Endo Pharmaceuticals, a subsidiary of Endo International and BioDelivery Sciences International, Inc announced that the US Food and Drug Administration (FDA) has accepted the New Drug Application (NDA) for the companies' BELBUCA (buprenorphine HCl) buccal film under development for the management of pain severe enough to require daily, around-the-clock, long-term opioid treatment and for which alternative treatment options are inadequate.  FDA has indicated a standard review designation for the NDA and therefore the action date is expected 10 months from the NDA submission (October 2015).

Additionally, the FDA recently accepted BELBUCA as the proprietary name for (buprenorphine HCl) buccal film.

"Today's NDA acceptance represents an important step forward in our commitment to bringing to patients new therapeutic options for the treatment of chronic pain. We believe that BELBUCA is a significant advancement in pain care, and an important extension to Endo's portfolio of products," said Rajiv De Silva, President and CEO of Endo. "We look forward to working closely with the FDA and with our partner, BDSI, during this review period."

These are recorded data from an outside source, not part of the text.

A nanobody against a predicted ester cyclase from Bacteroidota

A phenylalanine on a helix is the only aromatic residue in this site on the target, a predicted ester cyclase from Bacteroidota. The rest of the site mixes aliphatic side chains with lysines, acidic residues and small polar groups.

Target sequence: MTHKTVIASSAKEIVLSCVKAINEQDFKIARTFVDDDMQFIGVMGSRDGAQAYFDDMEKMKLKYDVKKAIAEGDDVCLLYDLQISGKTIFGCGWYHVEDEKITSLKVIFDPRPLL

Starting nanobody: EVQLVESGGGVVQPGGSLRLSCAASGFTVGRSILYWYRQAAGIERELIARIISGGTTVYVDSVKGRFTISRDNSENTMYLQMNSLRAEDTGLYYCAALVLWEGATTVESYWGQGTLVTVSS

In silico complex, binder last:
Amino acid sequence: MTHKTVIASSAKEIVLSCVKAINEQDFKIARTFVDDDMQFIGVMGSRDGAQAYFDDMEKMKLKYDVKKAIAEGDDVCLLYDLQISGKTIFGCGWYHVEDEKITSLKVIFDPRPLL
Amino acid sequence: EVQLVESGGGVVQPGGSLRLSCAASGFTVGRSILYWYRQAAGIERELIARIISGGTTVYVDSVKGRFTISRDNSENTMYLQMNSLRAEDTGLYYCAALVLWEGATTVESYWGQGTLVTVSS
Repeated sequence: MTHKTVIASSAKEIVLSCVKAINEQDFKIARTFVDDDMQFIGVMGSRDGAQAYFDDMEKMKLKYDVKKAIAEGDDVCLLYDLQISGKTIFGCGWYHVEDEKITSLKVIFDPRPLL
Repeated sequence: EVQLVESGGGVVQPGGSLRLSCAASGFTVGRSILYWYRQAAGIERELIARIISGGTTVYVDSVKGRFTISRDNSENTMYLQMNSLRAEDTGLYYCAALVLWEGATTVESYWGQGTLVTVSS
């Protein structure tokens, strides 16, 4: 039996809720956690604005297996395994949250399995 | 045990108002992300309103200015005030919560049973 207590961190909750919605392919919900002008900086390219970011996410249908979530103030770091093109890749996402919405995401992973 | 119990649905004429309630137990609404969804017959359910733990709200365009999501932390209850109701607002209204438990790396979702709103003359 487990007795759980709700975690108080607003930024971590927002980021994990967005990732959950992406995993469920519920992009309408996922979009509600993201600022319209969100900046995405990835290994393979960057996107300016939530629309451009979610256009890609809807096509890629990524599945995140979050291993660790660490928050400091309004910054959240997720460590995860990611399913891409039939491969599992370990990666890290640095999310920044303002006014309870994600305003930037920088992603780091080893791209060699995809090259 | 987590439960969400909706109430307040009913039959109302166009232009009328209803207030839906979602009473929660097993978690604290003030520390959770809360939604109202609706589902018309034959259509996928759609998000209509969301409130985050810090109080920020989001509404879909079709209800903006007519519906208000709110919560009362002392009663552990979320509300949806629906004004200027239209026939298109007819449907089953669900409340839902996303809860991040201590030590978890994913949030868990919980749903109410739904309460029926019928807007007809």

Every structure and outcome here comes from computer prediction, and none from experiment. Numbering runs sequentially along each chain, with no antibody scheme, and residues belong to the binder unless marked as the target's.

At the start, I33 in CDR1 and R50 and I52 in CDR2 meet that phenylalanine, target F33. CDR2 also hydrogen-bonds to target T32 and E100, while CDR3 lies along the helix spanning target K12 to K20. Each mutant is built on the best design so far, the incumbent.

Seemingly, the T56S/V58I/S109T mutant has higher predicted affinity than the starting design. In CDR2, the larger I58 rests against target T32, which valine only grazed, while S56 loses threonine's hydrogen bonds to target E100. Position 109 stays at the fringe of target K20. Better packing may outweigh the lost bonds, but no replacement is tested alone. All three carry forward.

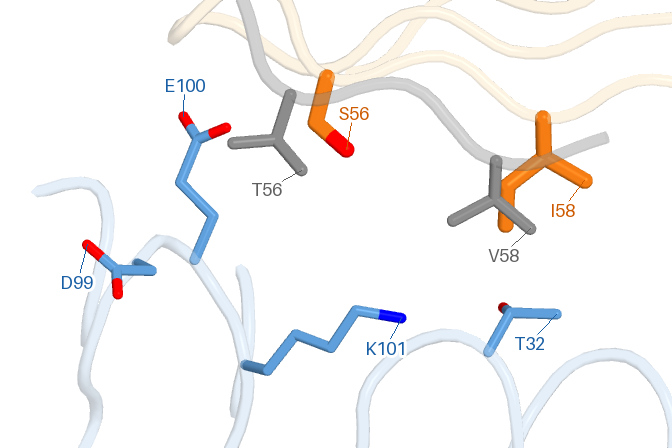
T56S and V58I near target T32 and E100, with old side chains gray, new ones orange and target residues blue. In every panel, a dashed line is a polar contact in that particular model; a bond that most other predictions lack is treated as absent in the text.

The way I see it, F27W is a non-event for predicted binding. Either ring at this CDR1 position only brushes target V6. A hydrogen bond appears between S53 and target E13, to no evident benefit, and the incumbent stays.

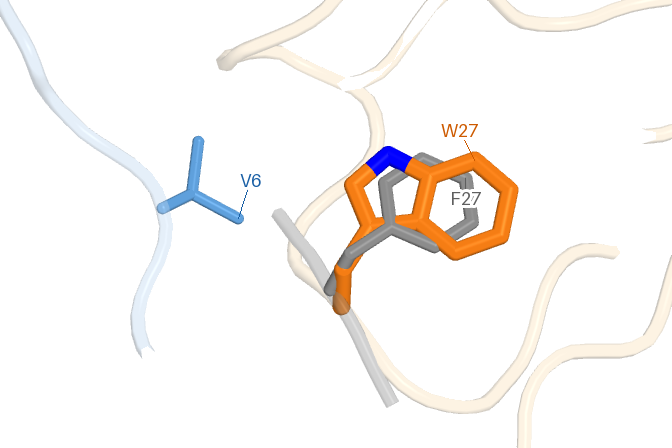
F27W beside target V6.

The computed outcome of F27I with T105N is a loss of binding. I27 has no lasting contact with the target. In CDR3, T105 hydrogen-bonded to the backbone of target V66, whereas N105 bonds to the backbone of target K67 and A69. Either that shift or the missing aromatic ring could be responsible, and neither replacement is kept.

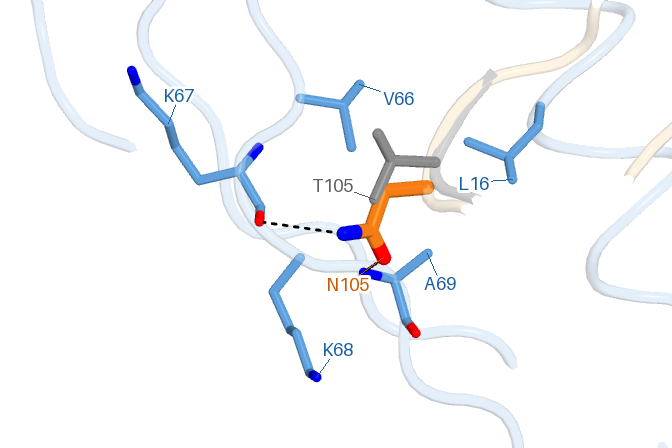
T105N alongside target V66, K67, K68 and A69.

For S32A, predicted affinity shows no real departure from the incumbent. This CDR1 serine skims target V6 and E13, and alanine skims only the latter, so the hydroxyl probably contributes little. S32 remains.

Buprenorphine is a Schedule III controlled substance, meaning that it has been designated as having lower abuse potential than Schedule II drugs, a category which includes most opioid analgesics. Buprenorphine is a mu-opioid receptor partial agonist and a potent analgesic with a relatively long duration of action. BELBUCA is being developed and will be commercialised through a worldwide licence and development agreement between Endo Pharmaceuticals and BDSI.

"The FDA's acceptance of our BELBUCA NDA is a significant milestone for BDSI and in our partnership with Endo," said Dr. Mark A. Sirgo, President and CEO of BDSI. "We believe that BELBUCA can offer those suffering with chronic pain with a novel treatment approach. We look forward to continuing our work with Endo, and making this therapy available to patients who need it."  

Two pivotal Phase 3 studies were conducted to demonstrate the safety and efficacy of BELBUCA. The studies were double-blind randomized, placebo-controlled, enriched-enrollment studies in patients with chronic lower back pain. One study (BUP-307) was conducted in opioid experienced subjects, and the second study (BUP-308) was conducted in subjects naïve to opioid therapy. Both studies met the primary efficacy endpoint of change from baseline to week 12 of mean daily pain intensity score from placebo (BUP- 307; p <.00001; BUP – 308; p= .001). BELBUCA was generally well-tolerated, demonstrating a low incidence of typical opioid like side effects.